Is there a Contradiction in How Judas Died?
By
James Scott Trimm


Recently an anti-missionary claimed that there is a contradiction in the Scriptural accounts of the death of Judas Iscariot. On the surface there is an apparent contradiction between Matt. 27:5 and Acts 1:18

And he cast the thirty pieces of silver into the Temple, and hanged himself with a halter.
(Matt. 27:5)

This is he who purchased for himself a field from the reward of sin and fell on his face upon the ground and burst from his middle, and all his bowels poured out.
(Acts 1:18)

To begin with, it is important to note that it was not customary to detach the body of a hanged man down from a tree before burial, because the tree itself was felled and buried as well, and to avoid contact with the dead body (which is unclean) it was unnecessary to detach the body before felling the tree.  We read in the Torah:

And if a man have committed a sin worthy of death, and he be put to death, and you hang him on a tree: His body shall not remain all night upon the tree, but you shall in any wise bury him that day; (for he that is hanged is accursed of Elohim;) that your land be not defiled, which YHWH your Elohim gives you for an inheritance.
(Deut. 21:22-23).

The Hebrew says  כִּֽי־קָבֹ֤ור תִּקְבְּרֶ֙נּוּ֙  literally, “for burying you shall bury him/it.” 

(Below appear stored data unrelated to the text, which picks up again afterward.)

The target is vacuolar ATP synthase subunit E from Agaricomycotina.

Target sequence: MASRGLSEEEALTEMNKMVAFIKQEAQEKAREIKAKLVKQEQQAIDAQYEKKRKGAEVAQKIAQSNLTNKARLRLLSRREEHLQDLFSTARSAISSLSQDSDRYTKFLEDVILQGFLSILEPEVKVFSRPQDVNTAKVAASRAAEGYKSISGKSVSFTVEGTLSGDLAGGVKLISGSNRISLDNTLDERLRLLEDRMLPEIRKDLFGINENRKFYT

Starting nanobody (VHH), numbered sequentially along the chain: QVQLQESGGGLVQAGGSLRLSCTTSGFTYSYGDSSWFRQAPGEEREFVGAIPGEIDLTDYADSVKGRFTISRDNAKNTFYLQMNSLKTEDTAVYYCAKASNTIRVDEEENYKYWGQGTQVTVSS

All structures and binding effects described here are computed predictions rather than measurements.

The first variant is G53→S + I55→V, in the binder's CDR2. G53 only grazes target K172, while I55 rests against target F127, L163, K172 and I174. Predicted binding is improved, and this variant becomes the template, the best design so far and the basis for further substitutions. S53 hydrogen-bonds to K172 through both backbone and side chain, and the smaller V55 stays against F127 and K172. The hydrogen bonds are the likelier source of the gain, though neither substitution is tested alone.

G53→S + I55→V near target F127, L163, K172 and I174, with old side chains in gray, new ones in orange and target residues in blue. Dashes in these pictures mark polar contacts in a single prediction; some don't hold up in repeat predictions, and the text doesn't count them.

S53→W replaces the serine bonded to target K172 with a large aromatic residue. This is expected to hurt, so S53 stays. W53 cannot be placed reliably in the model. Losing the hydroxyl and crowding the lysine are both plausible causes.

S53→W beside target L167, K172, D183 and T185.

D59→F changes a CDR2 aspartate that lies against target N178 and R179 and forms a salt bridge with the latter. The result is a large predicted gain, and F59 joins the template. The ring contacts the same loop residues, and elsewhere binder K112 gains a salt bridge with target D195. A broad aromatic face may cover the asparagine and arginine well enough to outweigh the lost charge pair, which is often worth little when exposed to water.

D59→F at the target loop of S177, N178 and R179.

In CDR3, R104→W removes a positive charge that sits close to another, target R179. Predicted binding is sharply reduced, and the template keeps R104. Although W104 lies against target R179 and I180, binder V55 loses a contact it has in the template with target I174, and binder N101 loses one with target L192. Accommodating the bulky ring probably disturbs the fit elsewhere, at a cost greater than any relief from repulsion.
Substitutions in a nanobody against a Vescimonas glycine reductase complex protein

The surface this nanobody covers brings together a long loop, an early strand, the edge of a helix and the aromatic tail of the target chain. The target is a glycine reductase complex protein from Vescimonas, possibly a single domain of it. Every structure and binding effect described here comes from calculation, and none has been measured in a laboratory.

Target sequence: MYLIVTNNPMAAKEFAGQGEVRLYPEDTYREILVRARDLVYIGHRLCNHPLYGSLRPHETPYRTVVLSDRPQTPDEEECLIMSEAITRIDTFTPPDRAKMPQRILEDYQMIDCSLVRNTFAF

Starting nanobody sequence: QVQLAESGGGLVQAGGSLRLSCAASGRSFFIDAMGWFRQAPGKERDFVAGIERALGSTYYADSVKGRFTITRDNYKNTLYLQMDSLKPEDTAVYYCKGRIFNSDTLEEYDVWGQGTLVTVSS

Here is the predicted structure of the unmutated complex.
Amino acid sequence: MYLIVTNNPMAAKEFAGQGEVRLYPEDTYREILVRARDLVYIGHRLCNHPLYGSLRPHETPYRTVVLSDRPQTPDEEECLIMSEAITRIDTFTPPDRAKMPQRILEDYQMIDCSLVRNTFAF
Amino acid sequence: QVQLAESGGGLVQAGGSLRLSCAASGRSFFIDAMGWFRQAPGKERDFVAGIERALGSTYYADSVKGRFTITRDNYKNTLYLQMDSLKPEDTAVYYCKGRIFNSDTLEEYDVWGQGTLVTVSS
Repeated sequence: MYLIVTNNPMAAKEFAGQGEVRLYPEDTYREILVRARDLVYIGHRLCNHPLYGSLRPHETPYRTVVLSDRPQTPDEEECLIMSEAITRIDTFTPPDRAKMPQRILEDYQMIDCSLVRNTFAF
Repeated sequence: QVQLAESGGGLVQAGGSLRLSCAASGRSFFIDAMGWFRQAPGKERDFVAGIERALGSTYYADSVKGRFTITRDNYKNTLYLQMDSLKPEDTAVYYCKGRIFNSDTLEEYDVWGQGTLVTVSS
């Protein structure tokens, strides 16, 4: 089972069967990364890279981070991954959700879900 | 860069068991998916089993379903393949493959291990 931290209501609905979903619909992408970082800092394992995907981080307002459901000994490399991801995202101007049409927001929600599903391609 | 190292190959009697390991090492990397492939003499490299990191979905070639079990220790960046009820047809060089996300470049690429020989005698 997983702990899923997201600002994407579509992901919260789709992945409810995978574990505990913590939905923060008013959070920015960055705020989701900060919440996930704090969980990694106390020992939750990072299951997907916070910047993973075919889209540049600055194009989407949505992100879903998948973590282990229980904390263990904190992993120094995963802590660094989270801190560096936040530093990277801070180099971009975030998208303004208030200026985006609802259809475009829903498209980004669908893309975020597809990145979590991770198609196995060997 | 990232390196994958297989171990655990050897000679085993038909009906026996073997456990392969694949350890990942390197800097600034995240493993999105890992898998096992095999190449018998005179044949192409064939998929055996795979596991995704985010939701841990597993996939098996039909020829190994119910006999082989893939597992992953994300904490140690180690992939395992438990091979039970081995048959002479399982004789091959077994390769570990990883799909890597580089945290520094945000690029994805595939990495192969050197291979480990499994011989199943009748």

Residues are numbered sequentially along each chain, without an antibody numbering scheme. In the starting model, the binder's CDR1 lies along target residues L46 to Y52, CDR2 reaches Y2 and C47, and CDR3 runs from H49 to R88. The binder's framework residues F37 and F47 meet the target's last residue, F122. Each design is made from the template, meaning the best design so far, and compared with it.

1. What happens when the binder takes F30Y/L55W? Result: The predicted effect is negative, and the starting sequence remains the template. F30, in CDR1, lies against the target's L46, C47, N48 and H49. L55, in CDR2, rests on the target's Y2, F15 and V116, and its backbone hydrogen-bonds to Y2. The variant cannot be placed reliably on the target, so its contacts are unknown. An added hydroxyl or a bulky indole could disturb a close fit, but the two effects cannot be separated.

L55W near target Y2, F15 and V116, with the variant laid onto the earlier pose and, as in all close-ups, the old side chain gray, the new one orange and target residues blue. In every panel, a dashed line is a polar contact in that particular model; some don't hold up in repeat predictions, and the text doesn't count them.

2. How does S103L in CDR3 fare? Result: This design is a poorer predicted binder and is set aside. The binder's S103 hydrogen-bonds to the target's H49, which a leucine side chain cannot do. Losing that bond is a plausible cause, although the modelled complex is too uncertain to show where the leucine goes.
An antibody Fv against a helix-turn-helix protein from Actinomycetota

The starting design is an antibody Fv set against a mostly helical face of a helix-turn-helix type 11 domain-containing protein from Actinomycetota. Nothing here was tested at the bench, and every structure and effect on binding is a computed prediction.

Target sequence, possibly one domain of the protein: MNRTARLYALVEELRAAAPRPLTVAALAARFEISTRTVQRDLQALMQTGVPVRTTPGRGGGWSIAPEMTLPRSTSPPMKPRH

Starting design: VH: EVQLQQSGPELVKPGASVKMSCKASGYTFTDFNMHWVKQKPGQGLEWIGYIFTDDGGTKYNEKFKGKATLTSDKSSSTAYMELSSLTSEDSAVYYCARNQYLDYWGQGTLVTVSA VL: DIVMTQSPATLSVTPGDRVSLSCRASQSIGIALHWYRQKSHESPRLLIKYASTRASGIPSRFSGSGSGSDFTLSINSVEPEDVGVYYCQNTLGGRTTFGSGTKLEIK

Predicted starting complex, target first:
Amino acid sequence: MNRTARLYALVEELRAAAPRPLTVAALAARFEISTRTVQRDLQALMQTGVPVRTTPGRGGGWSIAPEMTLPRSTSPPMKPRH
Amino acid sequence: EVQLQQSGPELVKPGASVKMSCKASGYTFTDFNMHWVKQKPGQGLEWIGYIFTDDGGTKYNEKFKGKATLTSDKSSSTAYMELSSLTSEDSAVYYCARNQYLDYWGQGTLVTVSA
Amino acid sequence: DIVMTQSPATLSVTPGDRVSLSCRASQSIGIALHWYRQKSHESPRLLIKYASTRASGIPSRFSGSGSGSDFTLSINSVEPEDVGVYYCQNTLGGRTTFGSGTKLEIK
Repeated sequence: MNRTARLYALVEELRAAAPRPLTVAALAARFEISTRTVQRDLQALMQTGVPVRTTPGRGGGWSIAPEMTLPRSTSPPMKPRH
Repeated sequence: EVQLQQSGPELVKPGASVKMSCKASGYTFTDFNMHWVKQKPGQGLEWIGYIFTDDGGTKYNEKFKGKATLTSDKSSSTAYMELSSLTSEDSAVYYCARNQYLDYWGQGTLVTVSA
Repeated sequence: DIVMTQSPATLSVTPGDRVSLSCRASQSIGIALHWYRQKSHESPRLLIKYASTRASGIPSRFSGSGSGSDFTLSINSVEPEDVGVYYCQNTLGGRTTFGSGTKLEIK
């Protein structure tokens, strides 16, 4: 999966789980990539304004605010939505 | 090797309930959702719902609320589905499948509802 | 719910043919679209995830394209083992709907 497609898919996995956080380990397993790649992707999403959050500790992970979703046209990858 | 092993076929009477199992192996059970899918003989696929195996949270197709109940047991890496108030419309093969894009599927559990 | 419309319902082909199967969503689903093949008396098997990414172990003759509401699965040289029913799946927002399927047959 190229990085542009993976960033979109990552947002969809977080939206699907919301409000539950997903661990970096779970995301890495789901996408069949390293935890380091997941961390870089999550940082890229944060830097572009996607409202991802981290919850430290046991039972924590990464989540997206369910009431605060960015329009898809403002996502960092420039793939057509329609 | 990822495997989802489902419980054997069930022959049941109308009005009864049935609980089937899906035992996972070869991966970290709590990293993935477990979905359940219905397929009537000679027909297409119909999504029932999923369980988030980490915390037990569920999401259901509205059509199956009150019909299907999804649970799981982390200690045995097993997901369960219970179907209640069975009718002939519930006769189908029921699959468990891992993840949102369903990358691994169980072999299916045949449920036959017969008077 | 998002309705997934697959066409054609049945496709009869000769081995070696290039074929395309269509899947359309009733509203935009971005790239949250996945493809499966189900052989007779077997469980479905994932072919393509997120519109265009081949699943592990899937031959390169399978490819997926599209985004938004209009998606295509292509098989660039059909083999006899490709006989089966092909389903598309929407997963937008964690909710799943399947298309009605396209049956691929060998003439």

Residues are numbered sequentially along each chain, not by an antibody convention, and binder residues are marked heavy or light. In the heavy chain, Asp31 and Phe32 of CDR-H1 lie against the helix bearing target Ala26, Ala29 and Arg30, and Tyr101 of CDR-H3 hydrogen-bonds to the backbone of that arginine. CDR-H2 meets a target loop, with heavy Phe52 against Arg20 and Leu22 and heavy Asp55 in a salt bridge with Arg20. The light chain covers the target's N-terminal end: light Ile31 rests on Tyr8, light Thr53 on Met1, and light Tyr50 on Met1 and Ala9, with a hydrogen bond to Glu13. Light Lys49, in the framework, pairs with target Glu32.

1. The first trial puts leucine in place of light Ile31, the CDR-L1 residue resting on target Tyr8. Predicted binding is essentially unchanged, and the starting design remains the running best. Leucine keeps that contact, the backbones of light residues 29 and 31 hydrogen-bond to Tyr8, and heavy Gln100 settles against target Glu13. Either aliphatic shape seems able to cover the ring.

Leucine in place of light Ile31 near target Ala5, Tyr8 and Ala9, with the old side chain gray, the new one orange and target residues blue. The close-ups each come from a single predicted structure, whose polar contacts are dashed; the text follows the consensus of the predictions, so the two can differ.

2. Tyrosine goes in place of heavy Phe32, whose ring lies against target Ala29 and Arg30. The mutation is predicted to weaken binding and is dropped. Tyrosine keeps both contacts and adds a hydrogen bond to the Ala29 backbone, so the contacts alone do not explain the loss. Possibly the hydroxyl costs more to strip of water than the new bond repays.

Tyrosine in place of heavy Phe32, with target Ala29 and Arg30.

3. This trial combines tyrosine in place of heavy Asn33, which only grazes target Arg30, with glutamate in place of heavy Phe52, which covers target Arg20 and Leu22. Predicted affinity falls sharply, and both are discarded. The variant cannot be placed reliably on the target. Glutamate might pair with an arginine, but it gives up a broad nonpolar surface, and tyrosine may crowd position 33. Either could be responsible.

The use of a verb with its own infinitive is a common idiom of the Hebrew language by which a verb is amplified.  However the Tenth rule of Eliezer’s Baraita of Thirty Two Rules of interpretation is “davar shehu shanui” meaning “repetition brings out a point.”  In this case the repetition of the verb is taken by the Talmud to teach us that the tree is felled and also buried:

Our Rabbis taught: [Then thou shalt hang him on] a tree: this I might understand as meaning either a cut or a growing tree; therefore Scripture states, Thou shalt surely bury him: (literally “burying you shall bury”) [thus, it must be] one that needs only burial, so excluding that which needs both felling and burial. R. Jose said; [It must be] one that needs only burial, thus excluding that which requires both detaching and burial. And the Rabbis? — Detaching is of no consequence.
(b.Sanhedrin 46b)


In fact, due to purity laws discouraging contact with a corpse, rather than detach the corpse at all, it was the custom to cut the tree down, corpse and all.  Maimonides comments on this custom saying that the tree was cut down and buried with the body:

In order that it should not serve as a sad reminder,
people saying: “This is the tree in which so and so
was hanged.”
(Maimonides, Sanhedrin, XV, 9)

Y’hudah (Judas) hanged himself with a halter (Mt. 27:5).  By the time his body was discovered, his belly was either distended or bloated.  Following the normal custom, the tree in which he hanged himself was cut down, with his body still attached, with intent of burying them both together.  When the tree was cut down he fell on his face upon the ground and burst from his middle, and all his bowels poured out (Acts 1:18).